What the task requires> Could you transcribe the entries below exactly, without any of the pictures?

[Collected data]

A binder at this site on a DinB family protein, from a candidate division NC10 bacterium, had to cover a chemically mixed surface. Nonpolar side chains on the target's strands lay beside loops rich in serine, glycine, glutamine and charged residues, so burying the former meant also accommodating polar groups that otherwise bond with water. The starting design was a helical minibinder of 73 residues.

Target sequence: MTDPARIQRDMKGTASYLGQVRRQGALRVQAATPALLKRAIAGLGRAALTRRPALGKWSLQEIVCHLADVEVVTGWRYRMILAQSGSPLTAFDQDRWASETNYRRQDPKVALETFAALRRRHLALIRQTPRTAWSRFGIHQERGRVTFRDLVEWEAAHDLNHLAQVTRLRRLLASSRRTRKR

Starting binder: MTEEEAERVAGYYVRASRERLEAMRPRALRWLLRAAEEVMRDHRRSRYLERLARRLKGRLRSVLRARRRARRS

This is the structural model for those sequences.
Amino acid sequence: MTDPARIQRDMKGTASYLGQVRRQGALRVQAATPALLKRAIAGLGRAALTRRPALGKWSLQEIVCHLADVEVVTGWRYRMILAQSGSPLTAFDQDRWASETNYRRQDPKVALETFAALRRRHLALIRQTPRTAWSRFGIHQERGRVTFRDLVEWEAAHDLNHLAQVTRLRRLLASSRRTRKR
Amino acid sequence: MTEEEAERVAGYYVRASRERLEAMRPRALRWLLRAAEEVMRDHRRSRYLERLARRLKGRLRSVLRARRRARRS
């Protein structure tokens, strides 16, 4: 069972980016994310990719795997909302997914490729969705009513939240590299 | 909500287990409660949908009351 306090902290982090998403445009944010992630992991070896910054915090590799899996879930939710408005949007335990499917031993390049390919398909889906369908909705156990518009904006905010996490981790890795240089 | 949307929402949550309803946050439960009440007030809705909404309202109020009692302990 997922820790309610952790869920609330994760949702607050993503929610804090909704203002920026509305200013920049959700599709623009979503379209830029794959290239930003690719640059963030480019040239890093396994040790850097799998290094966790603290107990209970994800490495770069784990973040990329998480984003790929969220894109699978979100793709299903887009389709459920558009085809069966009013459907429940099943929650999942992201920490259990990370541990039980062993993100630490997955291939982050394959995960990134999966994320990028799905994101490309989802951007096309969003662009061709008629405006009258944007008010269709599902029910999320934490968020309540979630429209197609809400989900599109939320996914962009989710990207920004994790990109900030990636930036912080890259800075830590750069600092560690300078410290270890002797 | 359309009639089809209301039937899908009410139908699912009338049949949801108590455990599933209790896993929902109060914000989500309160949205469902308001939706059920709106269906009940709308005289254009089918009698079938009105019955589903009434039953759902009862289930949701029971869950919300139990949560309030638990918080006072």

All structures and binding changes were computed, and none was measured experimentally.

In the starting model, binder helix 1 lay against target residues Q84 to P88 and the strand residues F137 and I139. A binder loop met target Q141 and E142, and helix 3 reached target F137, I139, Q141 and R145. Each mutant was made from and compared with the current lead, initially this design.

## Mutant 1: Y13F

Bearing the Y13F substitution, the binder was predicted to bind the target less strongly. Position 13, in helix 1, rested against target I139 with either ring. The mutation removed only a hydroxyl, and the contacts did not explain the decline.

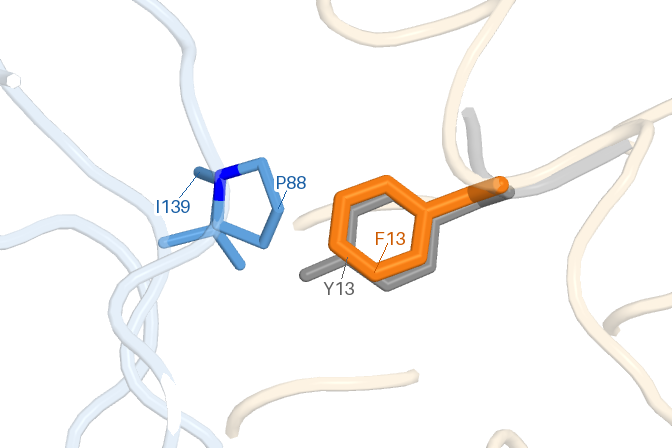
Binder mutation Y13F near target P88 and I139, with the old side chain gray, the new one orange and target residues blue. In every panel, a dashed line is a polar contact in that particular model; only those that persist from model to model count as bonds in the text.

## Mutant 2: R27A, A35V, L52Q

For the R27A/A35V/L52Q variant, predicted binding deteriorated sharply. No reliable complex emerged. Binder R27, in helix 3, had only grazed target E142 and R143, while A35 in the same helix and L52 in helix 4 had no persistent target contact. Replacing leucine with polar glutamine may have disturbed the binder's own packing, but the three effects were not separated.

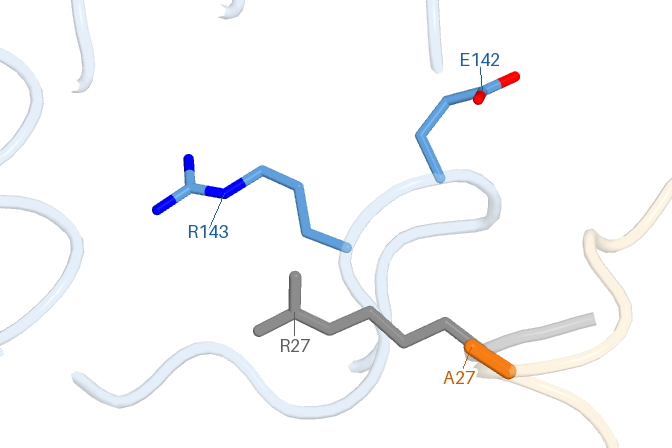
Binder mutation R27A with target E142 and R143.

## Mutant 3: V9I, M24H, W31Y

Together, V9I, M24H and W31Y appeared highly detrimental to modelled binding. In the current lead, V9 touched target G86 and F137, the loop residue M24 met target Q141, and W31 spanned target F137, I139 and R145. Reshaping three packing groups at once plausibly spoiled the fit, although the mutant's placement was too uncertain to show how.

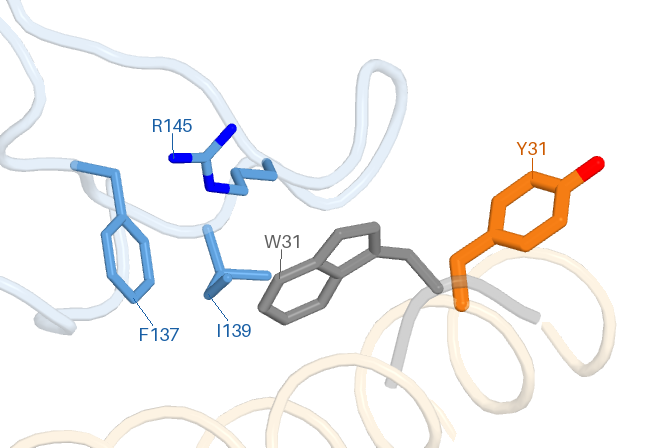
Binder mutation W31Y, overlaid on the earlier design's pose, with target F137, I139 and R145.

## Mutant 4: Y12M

Solution to the exercise>
A binder at this site on a DinB family protein, from a candidate division NC10 bacterium, had to cover a chemically mixed surface. Nonpolar side chains on the target's strands lay beside loops rich in serine, glycine, glutamine and charged residues, so burying the former meant also accommodating polar groups that otherwise bond with water. The starting design was a helical minibinder of 73 residues.

Target sequence: MTDPARIQRDMKGTASYLGQVRRQGALRVQAATPALLKRAIAGLGRAALTRRPALGKWSLQEIVCHLADVEVVTGWRYRMILAQSGSPLTAFDQDRWASETNYRRQDPKVALETFAALRRRHLALIRQTPRTAWSRFGIHQERGRVTFRDLVEWEAAHDLNHLAQVTRLRRLLASSRRTRKR

Starting binder: MTEEEAERVAGYYVRASRERLEAMRPRALRWLLRAAEEVMRDHRRSRYLERLARRLKGRLRSVLRARRRARRS

This is the structural model for those sequences.
Amino acid sequence: MTDPARIQRDMKGTASYLGQVRRQGALRVQAATPALLKRAIAGLGRAALTRRPALGKWSLQEIVCHLADVEVVTGWRYRMILAQSGSPLTAFDQDRWASETNYRRQDPKVALETFAALRRRHLALIRQTPRTAWSRFGIHQERGRVTFRDLVEWEAAHDLNHLAQVTRLRRLLASSRRTRKR
Amino acid sequence: MTEEEAERVAGYYVRASRERLEAMRPRALRWLLRAAEEVMRDHRRSRYLERLARRLKGRLRSVLRARRRARRS
């Protein structure tokens, strides 16, 4: 069972980016994310990719795997909302997914490729969705009513939240590299 | 909500287990409660949908009351 306090902290982090998403445009944010992630992991070896910054915090590799899996879930939710408005949007335990499917031993390049390919398909889906369908909705156990518009904006905010996490981790890795240089 | 949307929402949550309803946050439960009440007030809705909404309202109020009692302990 997922820790309610952790869920609330994760949702607050993503929610804090909704203002920026509305200013920049959700599709623009979503379209830029794959290239930003690719640059963030480019040239890093396994040790850097799998290094966790603290107990209970994800490495770069784990973040990329998480984003790929969220894109699978979100793709299903887009389709459920558009085809069966009013459907429940099943929650999942992201920490259990990370541990039980062993993100630490997955291939982050394959995960990134999966994320990028799905994101490309989802951007096309969003662009061709008629405006009258944007008010269709599902029910999320934490968020309540979630429209197609809400989900599109939320996914962009989710990207920004994790990109900030990636930036912080890259800075830590750069600092560690300078410290270890002797 | 359309009639089809209301039937899908009410139908699912009338049949949801108590455990599933209790896993929902109060914000989500309160949205469902308001939706059920709106269906009940709308005289254009089918009698079938009105019955589903009434039953759902009862289930949701029971869950919300139990949560309030638990918080006072």

All structures and binding changes were computed, and none was measured experimentally.

In the starting model, binder helix 1 lay against target residues Q84 to P88 and the strand residues F137 and I139. A binder loop met target Q141 and E142, and helix 3 reached target F137, I139, Q141 and R145. Each mutant was made from and compared with the current lead, initially this design.

## Mutant 1: Y13F

Bearing the Y13F substitution, the binder was predicted to bind the target less strongly. Position 13, in helix 1, rested against target I139 with either ring. The mutation removed only a hydroxyl, and the contacts did not explain the decline.

Binder mutation Y13F near target P88 and I139, with the old side chain gray, the new one orange and target residues blue. In every panel, a dashed line is a polar contact in that particular model; only those that persist from model to model count as bonds in the text.

## Mutant 2: R27A, A35V, L52Q

For the R27A/A35V/L52Q variant, predicted binding deteriorated sharply. No reliable complex emerged. Binder R27, in helix 3, had only grazed target E142 and R143, while A35 in the same helix and L52 in helix 4 had no persistent target contact. Replacing leucine with polar glutamine may have disturbed the binder's own packing, but the three effects were not separated.

Binder mutation R27A with target E142 and R143.

## Mutant 3: V9I, M24H, W31Y

Together, V9I, M24H and W31Y appeared highly detrimental to modelled binding. In the current lead, V9 touched target G86 and F137, the loop residue M24 met target Q141, and W31 spanned target F137, I139 and R145. Reshaping three packing groups at once plausibly spoiled the fit, although the mutant's placement was too uncertain to show how.

Binder mutation W31Y, overlaid on the earlier design's pose, with target F137, I139 and R145.

## Mutant 4: Y12M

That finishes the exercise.